##### Record excerpts #####

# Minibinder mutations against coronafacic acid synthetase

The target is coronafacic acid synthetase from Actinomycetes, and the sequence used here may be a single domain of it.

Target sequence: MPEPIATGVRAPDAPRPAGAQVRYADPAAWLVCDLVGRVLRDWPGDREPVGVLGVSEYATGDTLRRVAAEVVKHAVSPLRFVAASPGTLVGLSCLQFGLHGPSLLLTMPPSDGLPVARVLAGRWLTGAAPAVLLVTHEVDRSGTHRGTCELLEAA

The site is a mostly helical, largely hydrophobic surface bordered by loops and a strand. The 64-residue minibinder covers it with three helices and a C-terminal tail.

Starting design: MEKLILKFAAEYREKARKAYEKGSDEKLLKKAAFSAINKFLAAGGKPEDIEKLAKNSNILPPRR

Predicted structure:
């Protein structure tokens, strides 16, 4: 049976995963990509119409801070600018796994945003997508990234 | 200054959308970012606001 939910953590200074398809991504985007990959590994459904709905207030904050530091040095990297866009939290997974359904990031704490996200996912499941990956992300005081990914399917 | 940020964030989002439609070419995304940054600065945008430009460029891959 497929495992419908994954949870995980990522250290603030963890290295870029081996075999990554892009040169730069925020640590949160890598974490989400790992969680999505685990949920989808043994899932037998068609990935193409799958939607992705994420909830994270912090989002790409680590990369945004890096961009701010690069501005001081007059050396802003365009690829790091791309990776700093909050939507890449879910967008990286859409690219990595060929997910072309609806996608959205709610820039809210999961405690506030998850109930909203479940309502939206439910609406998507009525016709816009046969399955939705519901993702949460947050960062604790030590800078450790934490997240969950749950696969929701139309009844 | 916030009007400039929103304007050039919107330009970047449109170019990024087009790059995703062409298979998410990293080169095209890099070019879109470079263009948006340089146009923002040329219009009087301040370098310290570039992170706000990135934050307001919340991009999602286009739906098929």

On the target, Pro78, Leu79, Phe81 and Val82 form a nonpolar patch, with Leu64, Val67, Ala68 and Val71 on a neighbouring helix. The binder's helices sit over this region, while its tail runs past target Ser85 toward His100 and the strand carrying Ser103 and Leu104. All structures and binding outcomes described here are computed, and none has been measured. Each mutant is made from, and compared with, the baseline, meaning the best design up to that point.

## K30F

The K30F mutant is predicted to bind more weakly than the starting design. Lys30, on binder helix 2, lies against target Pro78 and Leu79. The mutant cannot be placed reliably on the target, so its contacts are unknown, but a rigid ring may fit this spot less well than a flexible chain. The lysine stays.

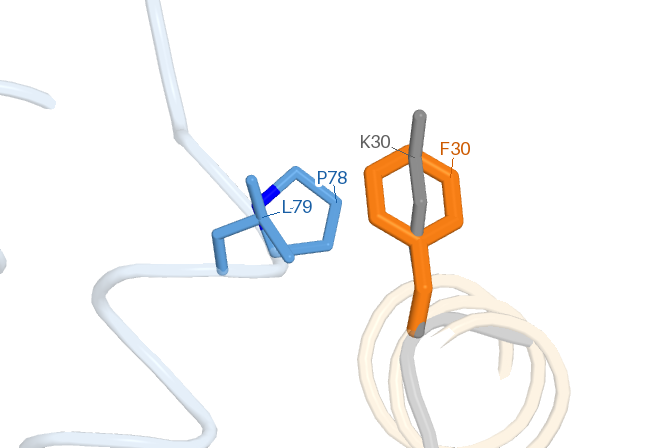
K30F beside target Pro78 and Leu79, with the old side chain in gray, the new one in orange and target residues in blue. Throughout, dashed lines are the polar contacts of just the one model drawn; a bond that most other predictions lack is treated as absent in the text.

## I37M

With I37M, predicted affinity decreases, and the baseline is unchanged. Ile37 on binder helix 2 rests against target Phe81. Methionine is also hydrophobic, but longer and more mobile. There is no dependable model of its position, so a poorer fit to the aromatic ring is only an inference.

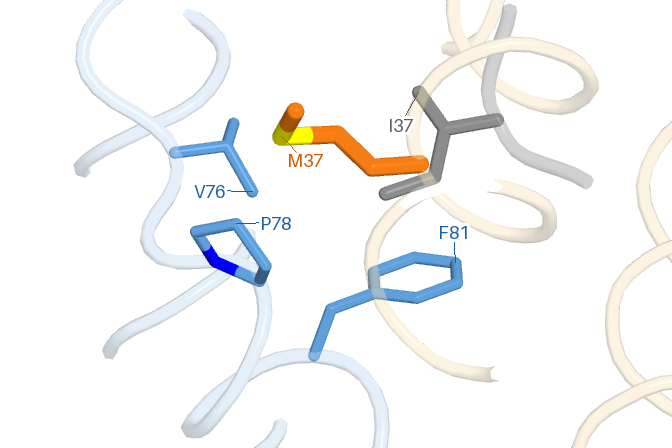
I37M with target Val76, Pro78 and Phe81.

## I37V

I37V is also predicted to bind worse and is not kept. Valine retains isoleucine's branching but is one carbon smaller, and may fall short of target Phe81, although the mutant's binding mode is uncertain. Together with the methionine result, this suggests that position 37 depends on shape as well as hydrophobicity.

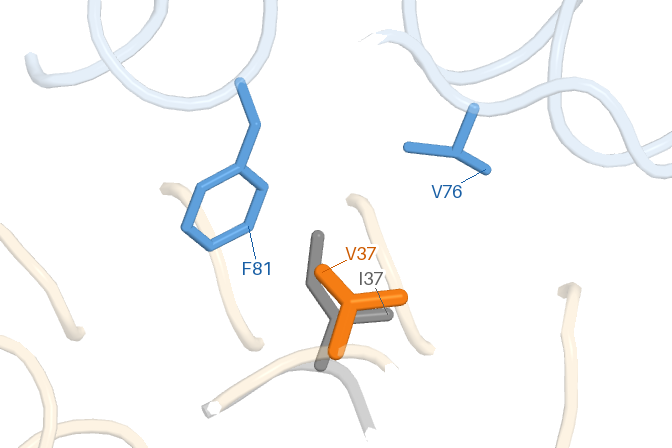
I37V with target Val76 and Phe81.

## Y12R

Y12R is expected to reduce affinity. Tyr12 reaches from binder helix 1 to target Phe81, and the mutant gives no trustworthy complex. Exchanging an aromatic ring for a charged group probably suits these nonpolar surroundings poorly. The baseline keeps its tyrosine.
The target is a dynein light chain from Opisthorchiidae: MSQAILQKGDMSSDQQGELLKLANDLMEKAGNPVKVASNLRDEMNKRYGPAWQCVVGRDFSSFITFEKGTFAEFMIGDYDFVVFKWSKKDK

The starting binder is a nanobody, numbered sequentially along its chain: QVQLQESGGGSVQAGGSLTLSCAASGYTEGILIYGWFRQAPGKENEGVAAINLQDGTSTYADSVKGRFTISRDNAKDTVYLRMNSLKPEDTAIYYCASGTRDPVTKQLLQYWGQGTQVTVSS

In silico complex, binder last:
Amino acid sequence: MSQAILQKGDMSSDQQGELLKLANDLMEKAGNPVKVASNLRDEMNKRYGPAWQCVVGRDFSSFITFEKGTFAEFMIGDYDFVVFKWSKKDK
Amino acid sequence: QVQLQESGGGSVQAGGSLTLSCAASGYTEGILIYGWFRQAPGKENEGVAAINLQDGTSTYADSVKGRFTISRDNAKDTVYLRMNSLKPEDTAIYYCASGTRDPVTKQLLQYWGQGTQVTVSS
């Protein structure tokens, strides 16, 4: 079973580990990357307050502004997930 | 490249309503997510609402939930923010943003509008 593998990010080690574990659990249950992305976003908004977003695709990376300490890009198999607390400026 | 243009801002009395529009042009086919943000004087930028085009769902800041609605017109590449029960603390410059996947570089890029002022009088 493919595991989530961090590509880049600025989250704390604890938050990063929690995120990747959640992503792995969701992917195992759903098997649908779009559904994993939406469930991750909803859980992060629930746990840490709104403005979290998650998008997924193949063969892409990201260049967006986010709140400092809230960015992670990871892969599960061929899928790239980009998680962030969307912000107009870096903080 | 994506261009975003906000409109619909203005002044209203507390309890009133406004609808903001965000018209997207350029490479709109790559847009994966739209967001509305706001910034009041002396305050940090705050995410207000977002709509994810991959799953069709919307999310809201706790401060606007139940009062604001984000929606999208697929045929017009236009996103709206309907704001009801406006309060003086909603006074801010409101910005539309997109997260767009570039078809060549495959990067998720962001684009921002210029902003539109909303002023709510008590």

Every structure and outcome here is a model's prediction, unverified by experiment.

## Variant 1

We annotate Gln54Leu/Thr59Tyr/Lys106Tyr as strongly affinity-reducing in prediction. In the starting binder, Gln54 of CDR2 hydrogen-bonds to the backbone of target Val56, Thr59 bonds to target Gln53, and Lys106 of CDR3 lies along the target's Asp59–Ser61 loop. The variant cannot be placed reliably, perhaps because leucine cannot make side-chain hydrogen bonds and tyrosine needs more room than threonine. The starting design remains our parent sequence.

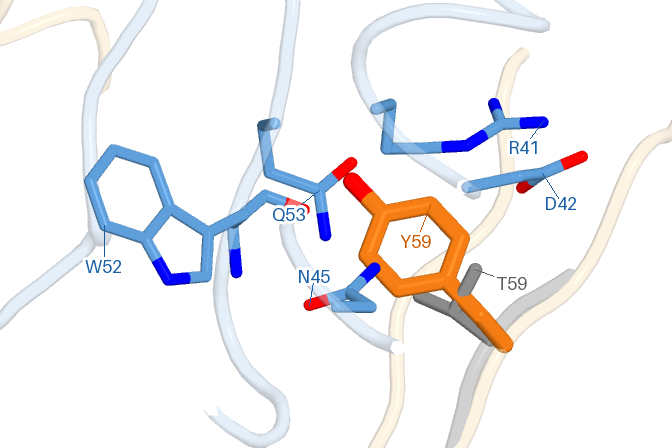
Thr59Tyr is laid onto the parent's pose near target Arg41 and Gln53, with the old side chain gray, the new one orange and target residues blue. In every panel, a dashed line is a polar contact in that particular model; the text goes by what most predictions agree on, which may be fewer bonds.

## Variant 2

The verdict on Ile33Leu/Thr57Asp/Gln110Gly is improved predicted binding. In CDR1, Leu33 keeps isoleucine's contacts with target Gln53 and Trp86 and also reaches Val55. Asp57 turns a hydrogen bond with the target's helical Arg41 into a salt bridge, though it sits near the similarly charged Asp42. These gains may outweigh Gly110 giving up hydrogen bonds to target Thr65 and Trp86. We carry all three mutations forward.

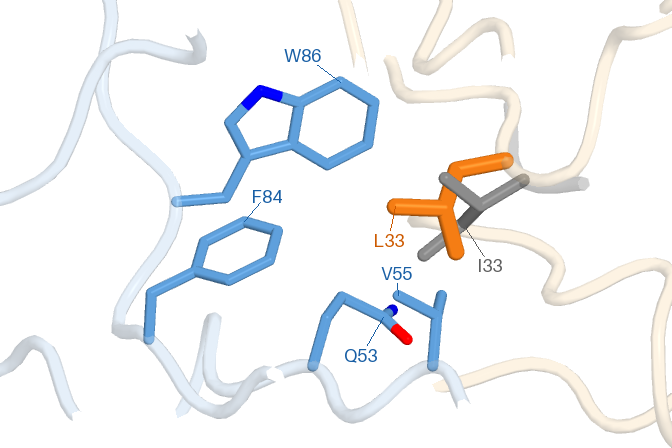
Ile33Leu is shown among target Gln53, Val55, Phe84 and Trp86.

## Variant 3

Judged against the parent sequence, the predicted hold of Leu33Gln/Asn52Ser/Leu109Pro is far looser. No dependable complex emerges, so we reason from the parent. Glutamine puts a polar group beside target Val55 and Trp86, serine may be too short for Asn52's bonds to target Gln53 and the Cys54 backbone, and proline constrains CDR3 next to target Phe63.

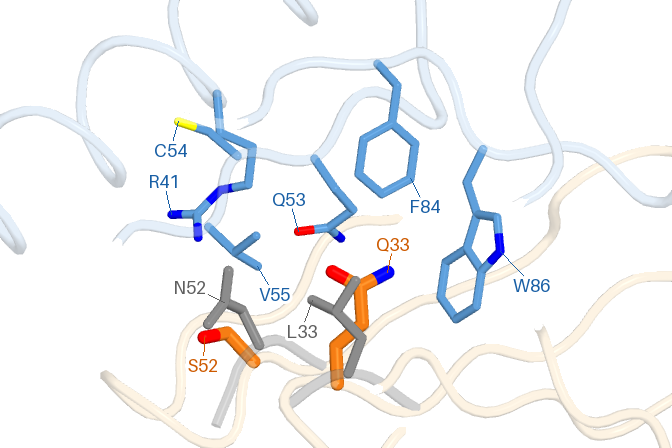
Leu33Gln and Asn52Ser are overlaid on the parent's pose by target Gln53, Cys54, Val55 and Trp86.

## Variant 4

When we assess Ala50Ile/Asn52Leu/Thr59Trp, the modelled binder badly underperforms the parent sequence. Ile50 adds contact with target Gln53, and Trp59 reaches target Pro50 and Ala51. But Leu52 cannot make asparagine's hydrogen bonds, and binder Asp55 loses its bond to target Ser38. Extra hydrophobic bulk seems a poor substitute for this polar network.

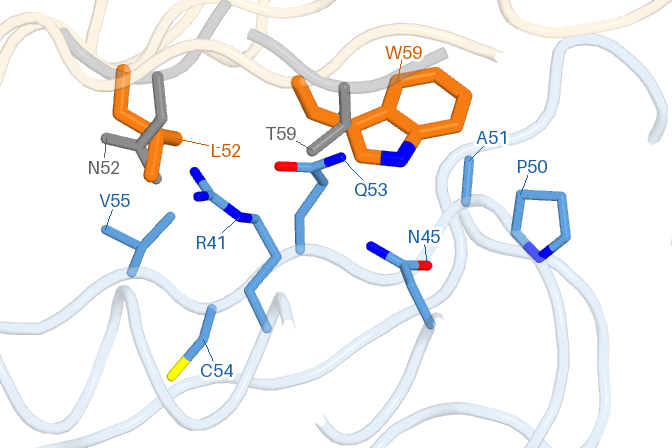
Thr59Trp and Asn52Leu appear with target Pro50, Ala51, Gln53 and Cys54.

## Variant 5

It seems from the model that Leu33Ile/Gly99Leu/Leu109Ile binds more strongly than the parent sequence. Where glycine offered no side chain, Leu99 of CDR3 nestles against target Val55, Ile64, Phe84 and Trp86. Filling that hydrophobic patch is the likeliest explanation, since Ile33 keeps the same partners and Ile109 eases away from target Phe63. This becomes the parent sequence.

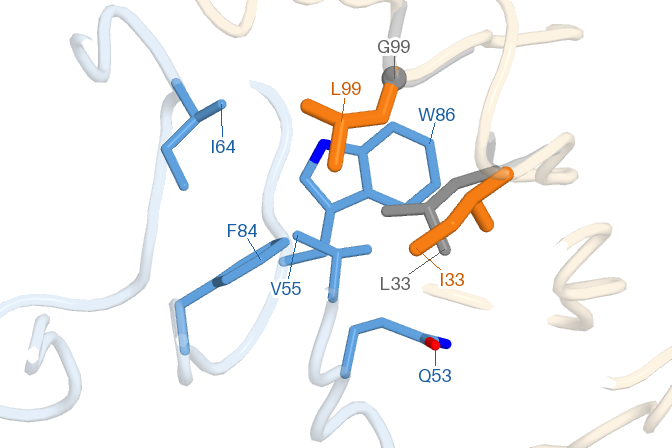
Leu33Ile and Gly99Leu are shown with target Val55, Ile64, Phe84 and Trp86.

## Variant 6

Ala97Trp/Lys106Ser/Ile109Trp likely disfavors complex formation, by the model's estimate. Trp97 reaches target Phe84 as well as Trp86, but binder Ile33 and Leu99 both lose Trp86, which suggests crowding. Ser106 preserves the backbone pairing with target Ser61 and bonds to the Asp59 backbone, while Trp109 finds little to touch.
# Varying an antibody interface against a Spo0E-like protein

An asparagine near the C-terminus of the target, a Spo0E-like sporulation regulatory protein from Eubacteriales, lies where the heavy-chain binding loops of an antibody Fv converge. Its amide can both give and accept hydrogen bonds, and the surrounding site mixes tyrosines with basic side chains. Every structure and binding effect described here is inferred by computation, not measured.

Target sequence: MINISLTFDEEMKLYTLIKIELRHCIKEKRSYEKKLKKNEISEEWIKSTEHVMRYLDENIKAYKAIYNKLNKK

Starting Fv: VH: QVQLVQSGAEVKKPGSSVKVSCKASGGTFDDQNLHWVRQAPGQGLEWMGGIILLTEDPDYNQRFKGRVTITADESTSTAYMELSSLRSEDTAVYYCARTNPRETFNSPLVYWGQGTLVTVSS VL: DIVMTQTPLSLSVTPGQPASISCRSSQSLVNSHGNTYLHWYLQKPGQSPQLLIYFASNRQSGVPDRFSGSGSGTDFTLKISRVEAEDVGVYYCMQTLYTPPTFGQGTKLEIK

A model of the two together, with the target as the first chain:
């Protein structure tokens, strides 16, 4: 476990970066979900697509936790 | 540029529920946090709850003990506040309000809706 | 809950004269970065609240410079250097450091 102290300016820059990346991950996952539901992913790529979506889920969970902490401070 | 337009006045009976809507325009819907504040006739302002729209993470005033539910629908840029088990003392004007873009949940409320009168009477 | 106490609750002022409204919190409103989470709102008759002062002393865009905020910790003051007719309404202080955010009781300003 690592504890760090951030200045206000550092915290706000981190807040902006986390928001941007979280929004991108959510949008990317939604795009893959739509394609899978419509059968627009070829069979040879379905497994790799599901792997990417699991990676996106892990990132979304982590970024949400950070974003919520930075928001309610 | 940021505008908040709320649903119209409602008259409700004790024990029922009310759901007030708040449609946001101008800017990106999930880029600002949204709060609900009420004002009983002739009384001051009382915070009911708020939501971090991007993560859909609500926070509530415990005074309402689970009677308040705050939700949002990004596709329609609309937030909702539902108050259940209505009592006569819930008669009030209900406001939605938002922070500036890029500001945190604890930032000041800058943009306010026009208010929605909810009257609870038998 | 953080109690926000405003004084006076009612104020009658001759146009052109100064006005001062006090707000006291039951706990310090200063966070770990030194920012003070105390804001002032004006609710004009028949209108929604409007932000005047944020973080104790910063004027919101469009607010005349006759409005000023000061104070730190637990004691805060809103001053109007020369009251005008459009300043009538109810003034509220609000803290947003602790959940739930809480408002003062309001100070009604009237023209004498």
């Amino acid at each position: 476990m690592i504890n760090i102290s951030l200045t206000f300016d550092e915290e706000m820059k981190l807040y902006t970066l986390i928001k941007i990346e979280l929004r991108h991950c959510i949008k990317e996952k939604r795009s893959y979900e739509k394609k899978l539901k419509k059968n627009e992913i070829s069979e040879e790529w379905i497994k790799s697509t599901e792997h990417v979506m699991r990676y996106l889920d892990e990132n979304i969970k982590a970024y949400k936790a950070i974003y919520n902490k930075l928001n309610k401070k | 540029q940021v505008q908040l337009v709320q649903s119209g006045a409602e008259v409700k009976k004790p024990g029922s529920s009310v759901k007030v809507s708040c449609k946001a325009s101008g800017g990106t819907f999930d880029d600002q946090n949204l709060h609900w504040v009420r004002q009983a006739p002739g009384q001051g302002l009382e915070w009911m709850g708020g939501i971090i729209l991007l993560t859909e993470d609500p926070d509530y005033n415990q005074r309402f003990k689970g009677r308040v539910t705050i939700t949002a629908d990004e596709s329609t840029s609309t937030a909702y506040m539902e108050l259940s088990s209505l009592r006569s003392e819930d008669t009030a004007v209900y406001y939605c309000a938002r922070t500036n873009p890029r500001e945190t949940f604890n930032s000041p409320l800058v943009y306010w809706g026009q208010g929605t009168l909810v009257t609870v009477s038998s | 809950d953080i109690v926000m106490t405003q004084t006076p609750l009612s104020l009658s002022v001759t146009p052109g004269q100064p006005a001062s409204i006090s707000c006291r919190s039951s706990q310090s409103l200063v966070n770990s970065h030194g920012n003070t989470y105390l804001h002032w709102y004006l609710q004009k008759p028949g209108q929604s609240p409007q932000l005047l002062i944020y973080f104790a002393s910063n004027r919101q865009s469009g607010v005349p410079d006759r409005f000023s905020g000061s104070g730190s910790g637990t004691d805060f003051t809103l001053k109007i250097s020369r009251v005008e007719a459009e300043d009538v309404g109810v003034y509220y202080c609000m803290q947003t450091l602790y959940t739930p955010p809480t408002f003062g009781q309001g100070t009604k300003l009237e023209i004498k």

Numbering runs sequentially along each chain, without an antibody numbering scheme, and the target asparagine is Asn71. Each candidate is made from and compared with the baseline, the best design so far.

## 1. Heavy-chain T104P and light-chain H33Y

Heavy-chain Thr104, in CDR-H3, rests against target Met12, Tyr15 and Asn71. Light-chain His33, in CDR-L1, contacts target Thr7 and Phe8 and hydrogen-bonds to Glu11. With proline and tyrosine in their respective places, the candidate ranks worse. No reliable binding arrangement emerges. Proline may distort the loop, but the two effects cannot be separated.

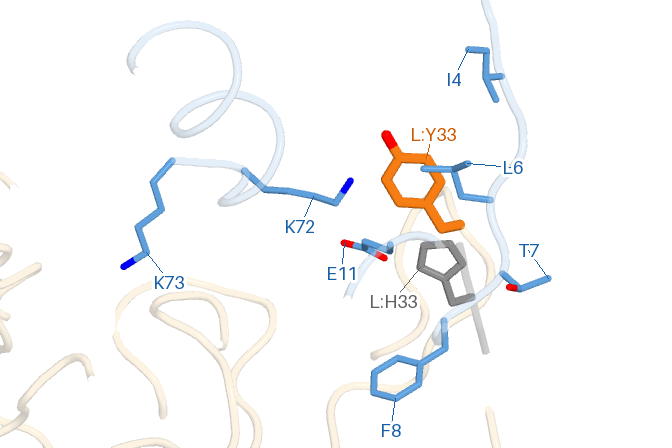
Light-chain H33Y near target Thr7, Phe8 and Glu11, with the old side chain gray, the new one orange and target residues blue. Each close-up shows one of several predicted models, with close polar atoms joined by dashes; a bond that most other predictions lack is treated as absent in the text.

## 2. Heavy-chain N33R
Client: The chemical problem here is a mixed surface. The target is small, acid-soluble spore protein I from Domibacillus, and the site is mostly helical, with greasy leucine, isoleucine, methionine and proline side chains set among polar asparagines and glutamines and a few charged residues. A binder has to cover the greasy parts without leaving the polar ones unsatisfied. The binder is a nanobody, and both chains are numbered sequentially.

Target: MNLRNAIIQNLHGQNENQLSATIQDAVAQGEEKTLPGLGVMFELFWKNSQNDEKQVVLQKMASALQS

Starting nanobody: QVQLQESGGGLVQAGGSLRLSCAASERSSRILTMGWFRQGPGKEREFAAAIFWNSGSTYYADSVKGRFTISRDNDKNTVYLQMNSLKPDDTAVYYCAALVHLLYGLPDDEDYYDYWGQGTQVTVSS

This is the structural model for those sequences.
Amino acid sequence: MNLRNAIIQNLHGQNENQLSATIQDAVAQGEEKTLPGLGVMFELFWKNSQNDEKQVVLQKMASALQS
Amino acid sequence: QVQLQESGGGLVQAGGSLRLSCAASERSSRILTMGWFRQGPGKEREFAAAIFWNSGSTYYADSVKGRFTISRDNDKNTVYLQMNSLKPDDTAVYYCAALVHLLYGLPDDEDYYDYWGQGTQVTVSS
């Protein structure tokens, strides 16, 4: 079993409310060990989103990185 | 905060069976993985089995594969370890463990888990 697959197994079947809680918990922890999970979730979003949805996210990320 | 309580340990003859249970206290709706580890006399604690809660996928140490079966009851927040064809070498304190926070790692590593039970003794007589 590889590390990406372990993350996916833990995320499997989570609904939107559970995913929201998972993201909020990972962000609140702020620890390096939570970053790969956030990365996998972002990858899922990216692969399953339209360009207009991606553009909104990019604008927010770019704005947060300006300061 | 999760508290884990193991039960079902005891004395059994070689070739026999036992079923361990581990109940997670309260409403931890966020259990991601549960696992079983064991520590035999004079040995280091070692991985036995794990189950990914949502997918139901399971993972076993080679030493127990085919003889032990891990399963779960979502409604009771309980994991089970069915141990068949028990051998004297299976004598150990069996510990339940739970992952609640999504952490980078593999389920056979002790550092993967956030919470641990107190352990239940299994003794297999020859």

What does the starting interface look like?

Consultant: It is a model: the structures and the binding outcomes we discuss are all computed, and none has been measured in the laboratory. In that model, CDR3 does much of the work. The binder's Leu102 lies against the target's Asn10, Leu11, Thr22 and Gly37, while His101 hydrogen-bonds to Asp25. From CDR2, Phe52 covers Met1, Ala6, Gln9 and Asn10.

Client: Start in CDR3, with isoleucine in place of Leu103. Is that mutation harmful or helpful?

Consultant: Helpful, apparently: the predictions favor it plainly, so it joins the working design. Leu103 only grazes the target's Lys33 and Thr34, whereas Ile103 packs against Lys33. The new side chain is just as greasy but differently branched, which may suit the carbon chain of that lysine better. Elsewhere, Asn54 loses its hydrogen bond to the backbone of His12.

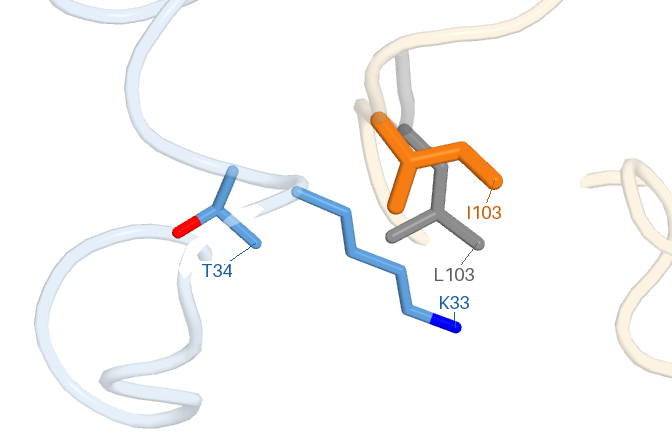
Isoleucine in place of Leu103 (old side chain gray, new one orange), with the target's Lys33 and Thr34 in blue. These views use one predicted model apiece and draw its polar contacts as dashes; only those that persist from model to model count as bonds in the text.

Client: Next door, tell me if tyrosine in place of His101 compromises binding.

#####

What is expected:
Scan the entries above for the string "MSQAILQKGDMSSDQQGELLKLANDLMEKAGNPVKVASNLRDEMNKRYGPAWQCVVGRDFSSFITFEKGTFAEFMIGDYDFVVFKWSKKDK" and copy each line that contains it.

The answer:
The target is a dynein light chain from Opisthorchiidae: MSQAILQKGDMSSDQQGELLKLANDLMEKAGNPVKVASNLRDEMNKRYGPAWQCVVGRDFSSFITFEKGTFAEFMIGDYDFVVFKWSKKDK
Amino acid sequence: MSQAILQKGDMSSDQQGELLKLANDLMEKAGNPVKVASNLRDEMNKRYGPAWQCVVGRDFSSFITFEKGTFAEFMIGDYDFVVFKWSKKDK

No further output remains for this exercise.